[DATA LISTING]

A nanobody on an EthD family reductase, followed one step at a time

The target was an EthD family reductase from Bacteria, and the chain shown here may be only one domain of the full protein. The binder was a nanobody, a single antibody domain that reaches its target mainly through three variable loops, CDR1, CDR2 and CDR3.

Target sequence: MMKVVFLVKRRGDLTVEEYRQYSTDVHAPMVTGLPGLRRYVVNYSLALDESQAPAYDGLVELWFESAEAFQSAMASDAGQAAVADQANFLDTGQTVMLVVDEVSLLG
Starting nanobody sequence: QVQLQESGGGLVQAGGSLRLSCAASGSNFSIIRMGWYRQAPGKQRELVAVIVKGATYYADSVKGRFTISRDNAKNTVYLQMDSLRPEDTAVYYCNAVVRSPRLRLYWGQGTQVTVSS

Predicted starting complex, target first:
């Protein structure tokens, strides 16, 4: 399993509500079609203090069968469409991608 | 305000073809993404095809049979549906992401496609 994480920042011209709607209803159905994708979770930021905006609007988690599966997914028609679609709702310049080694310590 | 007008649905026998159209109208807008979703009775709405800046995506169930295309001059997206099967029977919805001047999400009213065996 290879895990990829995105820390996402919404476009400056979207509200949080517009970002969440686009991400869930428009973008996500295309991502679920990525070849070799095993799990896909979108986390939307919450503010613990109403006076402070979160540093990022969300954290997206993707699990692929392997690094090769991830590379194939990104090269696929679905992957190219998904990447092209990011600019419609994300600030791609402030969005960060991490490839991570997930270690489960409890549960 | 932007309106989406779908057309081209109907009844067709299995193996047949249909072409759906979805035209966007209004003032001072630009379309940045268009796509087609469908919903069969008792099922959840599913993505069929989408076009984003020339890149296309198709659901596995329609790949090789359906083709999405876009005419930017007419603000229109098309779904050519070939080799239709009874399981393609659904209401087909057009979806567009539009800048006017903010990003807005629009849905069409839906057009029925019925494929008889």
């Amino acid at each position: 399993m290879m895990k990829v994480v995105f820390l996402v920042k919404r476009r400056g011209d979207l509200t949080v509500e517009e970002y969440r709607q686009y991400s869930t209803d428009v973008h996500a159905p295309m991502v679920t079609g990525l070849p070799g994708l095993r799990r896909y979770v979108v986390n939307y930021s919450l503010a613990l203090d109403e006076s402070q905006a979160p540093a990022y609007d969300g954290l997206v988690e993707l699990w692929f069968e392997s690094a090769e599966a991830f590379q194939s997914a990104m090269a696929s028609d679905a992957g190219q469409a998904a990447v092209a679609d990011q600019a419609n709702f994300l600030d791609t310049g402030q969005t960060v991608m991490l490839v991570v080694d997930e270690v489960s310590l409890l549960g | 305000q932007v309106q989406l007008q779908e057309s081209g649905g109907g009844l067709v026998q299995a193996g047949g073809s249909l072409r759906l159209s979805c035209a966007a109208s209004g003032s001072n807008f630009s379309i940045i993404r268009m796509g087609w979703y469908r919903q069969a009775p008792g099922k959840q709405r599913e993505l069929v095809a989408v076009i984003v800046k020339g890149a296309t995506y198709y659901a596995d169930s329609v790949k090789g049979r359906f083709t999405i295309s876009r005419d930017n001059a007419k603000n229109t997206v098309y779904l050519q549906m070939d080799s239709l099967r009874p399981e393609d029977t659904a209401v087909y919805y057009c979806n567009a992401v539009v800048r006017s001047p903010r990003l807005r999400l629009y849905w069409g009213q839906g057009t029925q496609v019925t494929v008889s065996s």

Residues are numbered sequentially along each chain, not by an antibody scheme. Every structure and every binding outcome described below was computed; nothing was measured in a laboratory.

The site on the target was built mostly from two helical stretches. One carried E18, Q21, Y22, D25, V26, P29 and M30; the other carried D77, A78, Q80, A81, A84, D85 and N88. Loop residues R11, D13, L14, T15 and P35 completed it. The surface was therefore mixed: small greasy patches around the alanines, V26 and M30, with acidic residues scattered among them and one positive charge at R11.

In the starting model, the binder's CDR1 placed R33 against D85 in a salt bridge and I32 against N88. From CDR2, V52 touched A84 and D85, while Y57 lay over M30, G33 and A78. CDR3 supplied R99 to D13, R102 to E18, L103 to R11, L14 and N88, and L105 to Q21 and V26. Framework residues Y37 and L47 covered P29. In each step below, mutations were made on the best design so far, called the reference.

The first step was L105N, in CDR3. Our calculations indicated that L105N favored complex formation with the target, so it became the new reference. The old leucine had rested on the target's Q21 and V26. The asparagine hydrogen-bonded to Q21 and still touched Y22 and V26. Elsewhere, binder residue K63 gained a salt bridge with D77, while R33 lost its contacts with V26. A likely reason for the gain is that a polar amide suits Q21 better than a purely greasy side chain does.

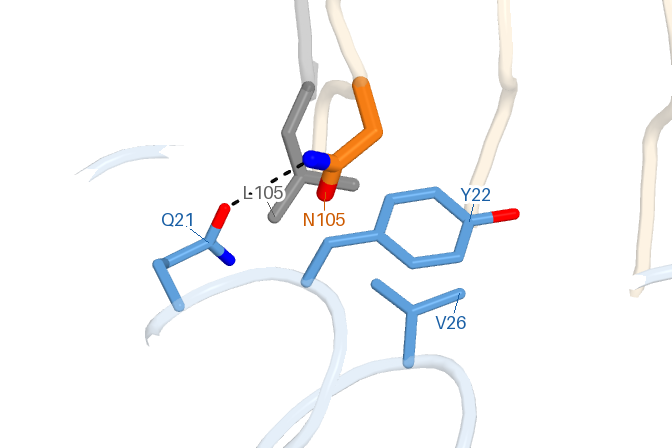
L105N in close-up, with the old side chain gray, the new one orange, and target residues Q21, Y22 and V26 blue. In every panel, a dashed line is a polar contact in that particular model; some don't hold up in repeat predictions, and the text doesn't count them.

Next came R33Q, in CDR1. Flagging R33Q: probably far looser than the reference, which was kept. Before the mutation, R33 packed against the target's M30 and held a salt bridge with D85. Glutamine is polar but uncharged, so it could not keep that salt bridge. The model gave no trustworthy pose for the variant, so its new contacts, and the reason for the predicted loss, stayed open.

[/DATA LISTING]

§ TASK BRIEF
Could you reproduce the listing above exactly and drop every picture?

§ WRITTEN ANSWER
A nanobody on an EthD family reductase, followed one step at a time

The target was an EthD family reductase from Bacteria, and the chain shown here may be only one domain of the full protein. The binder was a nanobody, a single antibody domain that reaches its target mainly through three variable loops, CDR1, CDR2 and CDR3.

Target sequence: MMKVVFLVKRRGDLTVEEYRQYSTDVHAPMVTGLPGLRRYVVNYSLALDESQAPAYDGLVELWFESAEAFQSAMASDAGQAAVADQANFLDTGQTVMLVVDEVSLLG
Starting nanobody sequence: QVQLQESGGGLVQAGGSLRLSCAASGSNFSIIRMGWYRQAPGKQRELVAVIVKGATYYADSVKGRFTISRDNAKNTVYLQMDSLRPEDTAVYYCNAVVRSPRLRLYWGQGTQVTVSS

Predicted starting complex, target first:
């Protein structure tokens, strides 16, 4: 399993509500079609203090069968469409991608 | 305000073809993404095809049979549906992401496609 994480920042011209709607209803159905994708979770930021905006609007988690599966997914028609679609709702310049080694310590 | 007008649905026998159209109208807008979703009775709405800046995506169930295309001059997206099967029977919805001047999400009213065996 290879895990990829995105820390996402919404476009400056979207509200949080517009970002969440686009991400869930428009973008996500295309991502679920990525070849070799095993799990896909979108986390939307919450503010613990109403006076402070979160540093990022969300954290997206993707699990692929392997690094090769991830590379194939990104090269696929679905992957190219998904990447092209990011600019419609994300600030791609402030969005960060991490490839991570997930270690489960409890549960 | 932007309106989406779908057309081209109907009844067709299995193996047949249909072409759906979805035209966007209004003032001072630009379309940045268009796509087609469908919903069969008792099922959840599913993505069929989408076009984003020339890149296309198709659901596995329609790949090789359906083709999405876009005419930017007419603000229109098309779904050519070939080799239709009874399981393609659904209401087909057009979806567009539009800048006017903010990003807005629009849905069409839906057009029925019925494929008889």
């Amino acid at each position: 399993m290879m895990k990829v994480v995105f820390l996402v920042k919404r476009r400056g011209d979207l509200t949080v509500e517009e970002y969440r709607q686009y991400s869930t209803d428009v973008h996500a159905p295309m991502v679920t079609g990525l070849p070799g994708l095993r799990r896909y979770v979108v986390n939307y930021s919450l503010a613990l203090d109403e006076s402070q905006a979160p540093a990022y609007d969300g954290l997206v988690e993707l699990w692929f069968e392997s690094a090769e599966a991830f590379q194939s997914a990104m090269a696929s028609d679905a992957g190219q469409a998904a990447v092209a679609d990011q600019a419609n709702f994300l600030d791609t310049g402030q969005t960060v991608m991490l490839v991570v080694d997930e270690v489960s310590l409890l549960g | 305000q932007v309106q989406l007008q779908e057309s081209g649905g109907g009844l067709v026998q299995a193996g047949g073809s249909l072409r759906l159209s979805c035209a966007a109208s209004g003032s001072n807008f630009s379309i940045i993404r268009m796509g087609w979703y469908r919903q069969a009775p008792g099922k959840q709405r599913e993505l069929v095809a989408v076009i984003v800046k020339g890149a296309t995506y198709y659901a596995d169930s329609v790949k090789g049979r359906f083709t999405i295309s876009r005419d930017n001059a007419k603000n229109t997206v098309y779904l050519q549906m070939d080799s239709l099967r009874p399981e393609d029977t659904a209401v087909y919805y057009c979806n567009a992401v539009v800048r006017s001047p903010r990003l807005r999400l629009y849905w069409g009213q839906g057009t029925q496609v019925t494929v008889s065996s």

Residues are numbered sequentially along each chain, not by an antibody scheme. Every structure and every binding outcome described below was computed; nothing was measured in a laboratory.

The site on the target was built mostly from two helical stretches. One carried E18, Q21, Y22, D25, V26, P29 and M30; the other carried D77, A78, Q80, A81, A84, D85 and N88. Loop residues R11, D13, L14, T15 and P35 completed it. The surface was therefore mixed: small greasy patches around the alanines, V26 and M30, with acidic residues scattered among them and one positive charge at R11.

In the starting model, the binder's CDR1 placed R33 against D85 in a salt bridge and I32 against N88. From CDR2, V52 touched A84 and D85, while Y57 lay over M30, G33 and A78. CDR3 supplied R99 to D13, R102 to E18, L103 to R11, L14 and N88, and L105 to Q21 and V26. Framework residues Y37 and L47 covered P29. In each step below, mutations were made on the best design so far, called the reference.

The first step was L105N, in CDR3. Our calculations indicated that L105N favored complex formation with the target, so it became the new reference. The old leucine had rested on the target's Q21 and V26. The asparagine hydrogen-bonded to Q21 and still touched Y22 and V26. Elsewhere, binder residue K63 gained a salt bridge with D77, while R33 lost its contacts with V26. A likely reason for the gain is that a polar amide suits Q21 better than a purely greasy side chain does.

L105N in close-up, with the old side chain gray, the new one orange, and target residues Q21, Y22 and V26 blue. In every panel, a dashed line is a polar contact in that particular model; some don't hold up in repeat predictions, and the text doesn't count them.

Next came R33Q, in CDR1. Flagging R33Q: probably far looser than the reference, which was kept. Before the mutation, R33 packed against the target's M30 and held a salt bridge with D85. Glutamine is polar but uncharged, so it could not keep that salt bridge. The model gave no trustworthy pose for the variant, so its new contacts, and the reason for the predicted loss, stayed open.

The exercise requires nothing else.